BACEN não intervém no dólar. Nem intervirá
Os fundamentos econômicos do Brasil hoje são distintos de 2008. Acredito inclusive que Lula, hoje, envelhecido e de barbas brancas, não desafiaria Netuno com a volúpia que já fez. Uma eventual crise nos EUA trará oportunidades, mas também traz medo. Roberto Campos Neto, o xerife do Banco Central (BACEN), no jargão do futebol um retranqueiro, gosta de jogar na defesa e não tem vergonha de juro alto. A reação mais notável no Brasil desta semana foi um inchaço no dólar. Já tivemos 13% de desvalorização no real em 2024. O BACEN, mesmo sentado sobre reservas cambiais faraônicas, não interveio no mercado de dólar, não intervém e não intervirá. Na última ata do COPOM, Campos Neto já falou que o juro pode subir (ainda mais). A justificativa seria a alta do dólar, algo que pode em tese produzir inflação e sobre o qual ele não intervirá mesmo.

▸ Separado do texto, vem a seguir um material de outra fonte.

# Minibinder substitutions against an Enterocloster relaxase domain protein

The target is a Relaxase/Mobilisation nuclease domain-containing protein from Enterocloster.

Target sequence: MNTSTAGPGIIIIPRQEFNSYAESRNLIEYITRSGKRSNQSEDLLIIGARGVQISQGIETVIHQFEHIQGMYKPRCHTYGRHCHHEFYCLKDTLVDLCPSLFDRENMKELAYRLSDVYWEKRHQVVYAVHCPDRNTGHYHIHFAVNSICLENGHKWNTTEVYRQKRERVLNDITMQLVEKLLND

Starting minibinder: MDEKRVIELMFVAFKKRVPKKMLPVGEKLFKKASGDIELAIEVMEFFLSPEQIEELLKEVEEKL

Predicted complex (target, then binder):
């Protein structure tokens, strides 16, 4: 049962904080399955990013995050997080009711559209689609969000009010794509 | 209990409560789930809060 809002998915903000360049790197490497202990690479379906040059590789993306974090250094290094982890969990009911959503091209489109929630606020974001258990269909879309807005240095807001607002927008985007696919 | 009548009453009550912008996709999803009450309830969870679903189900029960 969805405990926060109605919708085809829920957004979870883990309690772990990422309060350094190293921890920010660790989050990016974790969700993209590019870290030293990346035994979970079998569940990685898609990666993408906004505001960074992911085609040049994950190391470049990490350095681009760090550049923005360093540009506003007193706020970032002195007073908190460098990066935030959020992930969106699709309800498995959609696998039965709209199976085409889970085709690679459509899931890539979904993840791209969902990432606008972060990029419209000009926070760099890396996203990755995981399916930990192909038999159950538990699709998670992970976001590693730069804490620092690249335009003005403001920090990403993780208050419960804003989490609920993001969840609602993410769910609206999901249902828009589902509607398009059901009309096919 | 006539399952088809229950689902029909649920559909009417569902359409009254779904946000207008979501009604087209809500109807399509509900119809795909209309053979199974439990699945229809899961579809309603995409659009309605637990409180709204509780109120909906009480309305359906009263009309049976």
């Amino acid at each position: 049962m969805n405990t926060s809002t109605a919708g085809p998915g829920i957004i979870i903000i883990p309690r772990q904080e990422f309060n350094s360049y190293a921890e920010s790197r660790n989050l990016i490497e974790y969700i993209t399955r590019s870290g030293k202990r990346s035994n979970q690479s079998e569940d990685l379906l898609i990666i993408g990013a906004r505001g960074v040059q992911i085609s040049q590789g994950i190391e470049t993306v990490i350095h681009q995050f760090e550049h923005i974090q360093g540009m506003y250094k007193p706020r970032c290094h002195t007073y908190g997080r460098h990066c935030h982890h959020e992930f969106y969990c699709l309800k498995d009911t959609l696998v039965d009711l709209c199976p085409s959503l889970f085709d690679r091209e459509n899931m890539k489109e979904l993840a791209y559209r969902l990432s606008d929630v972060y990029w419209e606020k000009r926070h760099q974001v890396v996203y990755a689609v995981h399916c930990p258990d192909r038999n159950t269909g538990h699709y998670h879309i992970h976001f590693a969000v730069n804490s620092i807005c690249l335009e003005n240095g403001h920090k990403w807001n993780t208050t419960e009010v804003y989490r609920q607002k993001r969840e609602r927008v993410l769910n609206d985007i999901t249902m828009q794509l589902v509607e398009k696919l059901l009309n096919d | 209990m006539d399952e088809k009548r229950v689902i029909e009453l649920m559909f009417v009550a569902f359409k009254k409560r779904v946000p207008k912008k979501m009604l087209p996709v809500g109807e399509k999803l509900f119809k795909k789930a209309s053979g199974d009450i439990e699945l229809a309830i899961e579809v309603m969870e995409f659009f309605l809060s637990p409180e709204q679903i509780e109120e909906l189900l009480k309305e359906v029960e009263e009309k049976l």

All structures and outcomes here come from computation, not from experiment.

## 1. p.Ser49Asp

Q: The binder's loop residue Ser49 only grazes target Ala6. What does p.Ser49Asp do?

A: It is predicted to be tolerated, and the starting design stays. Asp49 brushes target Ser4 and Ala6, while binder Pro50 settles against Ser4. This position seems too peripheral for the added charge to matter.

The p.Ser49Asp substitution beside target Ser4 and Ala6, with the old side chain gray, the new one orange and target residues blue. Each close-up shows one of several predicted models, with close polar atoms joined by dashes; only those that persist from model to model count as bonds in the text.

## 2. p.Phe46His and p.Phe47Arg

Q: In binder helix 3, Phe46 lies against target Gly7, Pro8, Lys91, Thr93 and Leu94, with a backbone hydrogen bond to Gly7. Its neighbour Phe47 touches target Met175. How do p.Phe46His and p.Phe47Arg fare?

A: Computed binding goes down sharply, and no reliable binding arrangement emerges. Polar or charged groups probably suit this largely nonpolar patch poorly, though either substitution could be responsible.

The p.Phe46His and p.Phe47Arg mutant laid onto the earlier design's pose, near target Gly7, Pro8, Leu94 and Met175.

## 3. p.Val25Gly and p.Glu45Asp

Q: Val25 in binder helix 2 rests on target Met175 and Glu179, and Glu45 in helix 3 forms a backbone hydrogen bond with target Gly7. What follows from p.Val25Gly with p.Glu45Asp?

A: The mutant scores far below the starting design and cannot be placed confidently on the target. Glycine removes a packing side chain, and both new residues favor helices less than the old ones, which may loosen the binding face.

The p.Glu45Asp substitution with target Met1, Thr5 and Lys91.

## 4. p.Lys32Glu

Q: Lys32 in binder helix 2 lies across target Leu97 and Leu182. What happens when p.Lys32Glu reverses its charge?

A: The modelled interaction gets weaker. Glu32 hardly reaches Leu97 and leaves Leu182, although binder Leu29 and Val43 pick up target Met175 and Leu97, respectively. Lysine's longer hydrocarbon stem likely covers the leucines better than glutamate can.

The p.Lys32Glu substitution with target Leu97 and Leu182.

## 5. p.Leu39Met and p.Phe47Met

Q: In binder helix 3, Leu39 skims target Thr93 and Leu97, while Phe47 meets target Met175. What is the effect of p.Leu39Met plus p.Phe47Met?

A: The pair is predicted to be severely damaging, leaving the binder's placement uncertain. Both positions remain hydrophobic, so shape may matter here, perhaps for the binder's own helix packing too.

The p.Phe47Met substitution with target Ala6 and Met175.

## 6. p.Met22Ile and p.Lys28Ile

O mandato de Campos Neto se aproxima do fim e a bagunça nos mercados globais reforça um dos grandes temores de Lula: que a política monetária do mandatário siga para além do seu período – num BACEN Campos Neto sem Campos Neto. Lula precisa que o país decole definitivamente em 2025 para embalar o seu projeto pessoal em 2026, o Lula 4. Juros altos atrapalham, e até economistas de Direita admitem que os juros atuais não se justificam. Um resfriado americano pode contaminar os humores na Faria Lima e o sucessor de Campos Neto pode não ter força para se soltar de suas correntes.
Desta vez, convém não provocar Netuno.
* A frase do título deste artigo é uma referência à frase “É a economia, estúpido”, cunhada em 1992 por James Carville, então estrategista da campanha presidencial de Bill Clinton contra George H. W. Bush, presidente dos Estados Unidos na época. A vitória de Clinton era improvável, mas dados da economia influenciaram e surpreenderam a campanha de Bush. A frase, desde então, é utilizada para ilustrar o peso da economia na arena político eleitoral.